Penelitian Wulan (2005) tentang kualitas air bersih untuk pemenuhan kebutuhan rumah tangga di Desa Pesarean Kecamatan Adiwerna Kabupaten Tegal, menyimpulkan bahwa sifat kimia air yang digunakan tidak memenuhi syarat karena memiliki kandungan logam lebih besar dari standar. Sifat biologinya tidak memenuhi syarat karena COD yang tinggi dan lebih tinggi dari standar yaitu 12 Mg/L. Kondisi demikian berpengaruh pada kesehatan misalnya gatal-gatal pada kulit, sakit perut dan menyebabkan batuk.

Hasil analisis air Sungai Belumai didapatkan hasil kadar COD terendah pada bagian hulu sebesar 15,4 mg/l dan kadar COD tertinggi pada sampel air bagian hilir sebesar 295

mg/l. COD dalam air Sungai Belumai pada bagian hulu relatif rendah jika dibandingkan pada bagian sungai yang lain. Berdasarkan hasil tersebut berarti pada bagian hulu kondisi air masih relatif diindikasikan tercemar oleh limbah pada taraf rendah. Pada Sungai Belumai bagian hilir kadar COD tertinggi, hal ini menunjukkan bahwa air sungai pada bagian hilir telah terjadi pencemaran yang tinggi baik oleh limbah industri.

Sesuai penelitian Hendrawan (2005) tentang dampak buruk yang terjadi pada perairan di sungai dan situ di DKI Jakarta, menyimpulkan bahwa secara umum sungai dan situ di DKI Jakarta telah mengalami perubahan pada kualitas airnya serta dapat berdampak balik negatif berupa timbulnya berbagai bibit penyakit. Indeks Kualitas Air pada sungai maupun situ di DKI Jakarta menunjukkan nilai buruk sampai sedang, padahal perairan tersebut digunakan untuk berbagai keperluan manusia. Perlu adanya tindakan nyata dari seluruh lapisan masyarakat untuk memperbaiki kualitas perairan yang ada yaitu dimulai dari diri sendiri untuk secara bijak melihat lingkungan sebagai suatu kesatuan yang tidak terpisahkan dari manusia dan mentaati peraturan yang ada.

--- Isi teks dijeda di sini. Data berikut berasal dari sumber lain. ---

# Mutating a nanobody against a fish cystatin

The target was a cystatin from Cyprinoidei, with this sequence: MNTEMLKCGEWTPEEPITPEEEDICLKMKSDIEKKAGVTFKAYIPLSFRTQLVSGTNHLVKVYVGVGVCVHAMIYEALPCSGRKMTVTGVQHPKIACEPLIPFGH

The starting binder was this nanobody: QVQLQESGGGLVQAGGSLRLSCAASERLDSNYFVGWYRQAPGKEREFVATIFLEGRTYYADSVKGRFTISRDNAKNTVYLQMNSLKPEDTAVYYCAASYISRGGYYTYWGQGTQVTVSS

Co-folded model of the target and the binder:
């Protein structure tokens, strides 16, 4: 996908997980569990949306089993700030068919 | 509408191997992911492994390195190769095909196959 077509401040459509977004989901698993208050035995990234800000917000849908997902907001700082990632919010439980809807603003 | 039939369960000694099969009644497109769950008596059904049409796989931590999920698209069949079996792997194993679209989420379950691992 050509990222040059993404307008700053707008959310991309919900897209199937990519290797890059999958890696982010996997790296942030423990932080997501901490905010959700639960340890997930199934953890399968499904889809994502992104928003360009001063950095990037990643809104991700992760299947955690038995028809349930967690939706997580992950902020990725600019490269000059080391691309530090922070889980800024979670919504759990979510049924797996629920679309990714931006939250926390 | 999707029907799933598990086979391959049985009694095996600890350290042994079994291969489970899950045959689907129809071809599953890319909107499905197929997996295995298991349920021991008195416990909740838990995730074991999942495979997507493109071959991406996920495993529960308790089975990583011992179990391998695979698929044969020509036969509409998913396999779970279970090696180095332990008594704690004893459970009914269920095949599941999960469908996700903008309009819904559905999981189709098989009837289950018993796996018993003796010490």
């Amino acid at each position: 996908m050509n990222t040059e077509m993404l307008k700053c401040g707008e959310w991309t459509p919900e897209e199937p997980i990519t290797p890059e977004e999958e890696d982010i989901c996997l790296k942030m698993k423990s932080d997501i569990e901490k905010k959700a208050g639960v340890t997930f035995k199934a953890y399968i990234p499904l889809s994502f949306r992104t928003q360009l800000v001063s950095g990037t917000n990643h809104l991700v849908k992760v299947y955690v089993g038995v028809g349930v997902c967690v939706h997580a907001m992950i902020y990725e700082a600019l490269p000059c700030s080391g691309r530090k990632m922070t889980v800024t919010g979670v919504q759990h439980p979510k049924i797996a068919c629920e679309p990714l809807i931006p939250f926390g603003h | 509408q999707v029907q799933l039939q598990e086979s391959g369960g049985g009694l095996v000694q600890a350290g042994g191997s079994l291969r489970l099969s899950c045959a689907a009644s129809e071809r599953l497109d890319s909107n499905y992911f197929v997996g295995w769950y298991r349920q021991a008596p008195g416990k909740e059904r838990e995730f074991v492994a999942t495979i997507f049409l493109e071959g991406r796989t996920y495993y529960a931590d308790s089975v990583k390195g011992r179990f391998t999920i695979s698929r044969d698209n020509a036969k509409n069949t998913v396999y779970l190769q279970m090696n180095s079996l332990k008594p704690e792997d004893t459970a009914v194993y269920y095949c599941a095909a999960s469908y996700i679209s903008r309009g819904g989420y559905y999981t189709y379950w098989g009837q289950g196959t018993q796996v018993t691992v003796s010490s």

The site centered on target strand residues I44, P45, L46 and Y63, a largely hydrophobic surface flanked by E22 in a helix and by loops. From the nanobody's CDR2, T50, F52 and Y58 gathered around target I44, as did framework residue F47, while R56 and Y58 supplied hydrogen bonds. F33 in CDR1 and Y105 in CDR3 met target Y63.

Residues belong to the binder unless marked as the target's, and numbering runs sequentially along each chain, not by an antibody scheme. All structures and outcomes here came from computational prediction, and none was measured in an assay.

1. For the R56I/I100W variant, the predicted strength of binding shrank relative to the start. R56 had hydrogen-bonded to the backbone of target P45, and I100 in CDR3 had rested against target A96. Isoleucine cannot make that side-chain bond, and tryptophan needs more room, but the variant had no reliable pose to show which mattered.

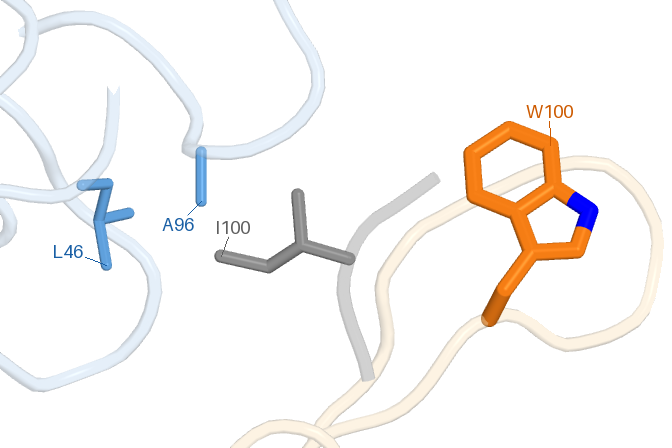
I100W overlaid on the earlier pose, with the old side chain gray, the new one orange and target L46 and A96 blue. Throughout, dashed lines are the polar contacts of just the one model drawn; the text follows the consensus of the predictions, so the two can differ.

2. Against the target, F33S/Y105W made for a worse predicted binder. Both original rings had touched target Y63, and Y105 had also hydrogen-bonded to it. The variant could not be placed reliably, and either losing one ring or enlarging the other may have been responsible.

Penelitian Damarany (2009) tentang kajian kualitas air Sungai Cipinang bagian hilir ditinjau dari parameter BOD dan DO menggunakan model QUAL2E, menyimpulkan Sungai Cipinang bagian hilir memiliki kualitas air dengan tingkat yang sangat rendah. Bila dilihat secara fisik, air di bagian hilir berwarna hitam keruh dan memiliki bau yang tidak sedap. Sumber pencemar yang paling mempengaruhi kualitas air Sungai Cipinang bagian hilir adalah buangan air limbah domestik.